MR mitigates but cannot abolish all bias. Unbalanced horizontal pleiotropy remains possible even after negative MR-Egger intercept findings²⁷ and outlier inspection by MR-PRESSO; canalization, residual population stratification, and measurement error in the exposure GWAS may also influence estimates. Instruments derived from leukocyte TL may not fully capture tissue-specific telomere dynamics in the thyroid, and effect generalizability is constrained by the predominantly European ancestry of the contributing GWAS²⁸. Complementary study designs could strengthen causal inference, including prospective cohorts with repeated TL assessments alongside thyroid hormone panels, tissue-level TL measurements using qPCR/Flow-FISH in surgical samples, and mechanistic experiments in cellular and animal models that manipulate telomere maintenance pathways²⁹. Multivariable MR that adjusts for correlated behavioral or metabolic traits, and phenome-wide scans to map off-target consequences of TL variation, represent additional analytic extensions.

Priority next steps include replication in ancestrally diverse populations; longitudinal profiling to delineate temporal coupling between TL trajectories and thyroid hyperfunction; and experimental interrogation of telomere maintenance, oxidative stress responses, and apoptosis/proliferation checkpoints in thyrocytes under hormone-rich conditions³⁰. Interventional studies that test whether lifestyle-based telomere stabilization reduces incident thyrotoxicosis or blunts relapse risk after treatment would provide clinically actionable evidence. Given the directionality support from Steiger testing and the lack of signal in reverse MR, future work can also examine whether TL interacts with specific autoimmune or nodular etiologies to shape disease onset and course.

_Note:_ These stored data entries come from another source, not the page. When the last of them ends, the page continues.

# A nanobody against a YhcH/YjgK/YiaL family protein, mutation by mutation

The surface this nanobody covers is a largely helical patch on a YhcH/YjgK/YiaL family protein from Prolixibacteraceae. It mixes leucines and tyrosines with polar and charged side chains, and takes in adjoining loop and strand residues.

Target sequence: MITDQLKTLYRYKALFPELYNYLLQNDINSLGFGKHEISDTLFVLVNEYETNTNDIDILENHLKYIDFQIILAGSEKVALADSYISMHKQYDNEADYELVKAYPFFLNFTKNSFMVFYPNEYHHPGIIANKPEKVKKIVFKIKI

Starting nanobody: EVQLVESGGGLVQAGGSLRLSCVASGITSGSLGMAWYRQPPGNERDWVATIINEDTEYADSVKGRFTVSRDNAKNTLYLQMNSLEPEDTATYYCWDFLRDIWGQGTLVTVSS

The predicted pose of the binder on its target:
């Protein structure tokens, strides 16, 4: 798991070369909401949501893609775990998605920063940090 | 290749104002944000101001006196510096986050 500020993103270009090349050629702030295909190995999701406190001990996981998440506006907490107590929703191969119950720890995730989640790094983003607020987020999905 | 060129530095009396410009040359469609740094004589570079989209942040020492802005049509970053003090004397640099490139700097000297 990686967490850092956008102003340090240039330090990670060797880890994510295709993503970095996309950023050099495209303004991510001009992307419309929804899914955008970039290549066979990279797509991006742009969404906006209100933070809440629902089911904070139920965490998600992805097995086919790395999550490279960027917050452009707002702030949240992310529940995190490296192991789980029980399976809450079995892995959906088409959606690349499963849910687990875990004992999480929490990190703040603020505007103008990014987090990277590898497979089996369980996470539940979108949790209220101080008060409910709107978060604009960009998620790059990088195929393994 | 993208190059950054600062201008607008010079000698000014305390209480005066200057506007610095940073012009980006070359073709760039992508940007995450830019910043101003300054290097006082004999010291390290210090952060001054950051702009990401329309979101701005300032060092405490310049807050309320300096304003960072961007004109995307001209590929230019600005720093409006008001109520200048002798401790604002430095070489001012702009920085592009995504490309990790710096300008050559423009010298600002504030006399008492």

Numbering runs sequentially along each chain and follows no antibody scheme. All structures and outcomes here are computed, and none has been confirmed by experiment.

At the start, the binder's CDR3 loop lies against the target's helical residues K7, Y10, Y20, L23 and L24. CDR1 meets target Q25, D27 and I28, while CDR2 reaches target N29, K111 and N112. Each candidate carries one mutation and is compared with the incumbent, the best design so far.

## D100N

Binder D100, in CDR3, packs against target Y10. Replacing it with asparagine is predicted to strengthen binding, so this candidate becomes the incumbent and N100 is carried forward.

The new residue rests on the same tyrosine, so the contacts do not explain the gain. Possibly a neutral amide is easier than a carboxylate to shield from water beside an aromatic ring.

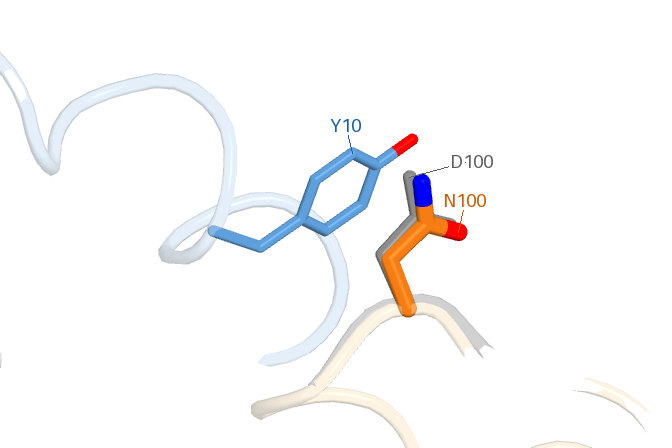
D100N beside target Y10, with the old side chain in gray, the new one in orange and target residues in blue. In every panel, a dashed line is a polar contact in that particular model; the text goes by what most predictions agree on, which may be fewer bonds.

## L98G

In summary, the data support a protective causal association between longer telomeres and reduced risk of thyrotoxicosis. By integrating telomere biology with a robust genetic-instrumental framework, this study advances understanding of thyroid disease mechanisms and highlights telomere length as both a candidate biomarker and a potential-though still cautious-therapeutic lever. These results motivate replication and mechanistic follow-up aimed at translating telomere-informed strategies into preventive and clinical practice.